In summary, certain data groups may exhibit a trend that disappears when combined.

Bias is the observed difference in conversion rates that does not reflect the true, underlying difference.

## Example of Simpson's Paradox affecting the experiment's results

For example, consider an A/B test run over two weeks:

Week One – You are very cautious about a new variation and are worried it will fail, so you assign 99% of the traffic to the control and 1% of the traffic to the variation. The experiment runs for a week, and a statistically significant difference in favor of the variation emerges.

Week Two – Feeling more confident, you decide to reallocate and increase traffic to the variation. There is now a balanced, 50/50 split. However, at the end of Week Two, when you evaluate all data from both weeks, the control is performing better than the variation.

What happened?

By combining data across two weeks, most of the traffic (99%) went to the control, and in the second week, only half (50%) of the traffic went to the control. Approximately two-thirds of all traffic to the control is from the first week, while the majority of the traffic (almost 99%) going to the test variant came from the second week. Although the Optimizely Experimentation application does not forbid it, Optimizely strongly recommends not changing an active experiment.

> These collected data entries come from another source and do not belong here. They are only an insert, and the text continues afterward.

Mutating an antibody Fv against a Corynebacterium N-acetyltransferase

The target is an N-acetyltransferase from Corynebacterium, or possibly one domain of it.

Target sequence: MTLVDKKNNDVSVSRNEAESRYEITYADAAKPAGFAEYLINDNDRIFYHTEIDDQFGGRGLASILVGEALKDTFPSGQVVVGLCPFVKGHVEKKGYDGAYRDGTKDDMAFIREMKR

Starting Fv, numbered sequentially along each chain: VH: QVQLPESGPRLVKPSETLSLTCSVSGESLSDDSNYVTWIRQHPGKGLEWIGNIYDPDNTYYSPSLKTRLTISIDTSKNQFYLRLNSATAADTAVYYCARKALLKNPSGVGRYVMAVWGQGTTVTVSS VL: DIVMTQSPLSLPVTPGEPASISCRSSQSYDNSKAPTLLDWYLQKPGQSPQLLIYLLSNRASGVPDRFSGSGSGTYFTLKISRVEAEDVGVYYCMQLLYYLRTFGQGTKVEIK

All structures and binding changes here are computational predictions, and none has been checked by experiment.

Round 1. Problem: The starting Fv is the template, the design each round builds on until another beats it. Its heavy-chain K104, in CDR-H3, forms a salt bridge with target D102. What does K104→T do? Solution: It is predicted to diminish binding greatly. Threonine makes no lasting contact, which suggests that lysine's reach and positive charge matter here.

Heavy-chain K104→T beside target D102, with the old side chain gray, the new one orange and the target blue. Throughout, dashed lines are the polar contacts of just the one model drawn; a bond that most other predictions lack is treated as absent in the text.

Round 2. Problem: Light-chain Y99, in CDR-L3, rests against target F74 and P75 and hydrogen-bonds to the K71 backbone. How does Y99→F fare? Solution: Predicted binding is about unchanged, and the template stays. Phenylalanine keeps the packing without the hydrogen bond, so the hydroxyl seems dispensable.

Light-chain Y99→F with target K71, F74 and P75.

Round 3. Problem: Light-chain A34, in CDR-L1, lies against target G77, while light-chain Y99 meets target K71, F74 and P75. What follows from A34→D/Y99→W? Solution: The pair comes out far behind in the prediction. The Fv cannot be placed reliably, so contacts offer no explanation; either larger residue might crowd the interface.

## Traffic distribution changes

Changing the traffic distribution (proportion of traffic sent to a particular variation) in reaction to interim results invites Simpsons paradox and detrimentally affects your results.

An example of an ad-hoc, mid-experiment change in reaction to interim results includes:

• Manually changing the traffic distribution percentage midway through a live experiment.
• Stopping one variant because it is performing poorly.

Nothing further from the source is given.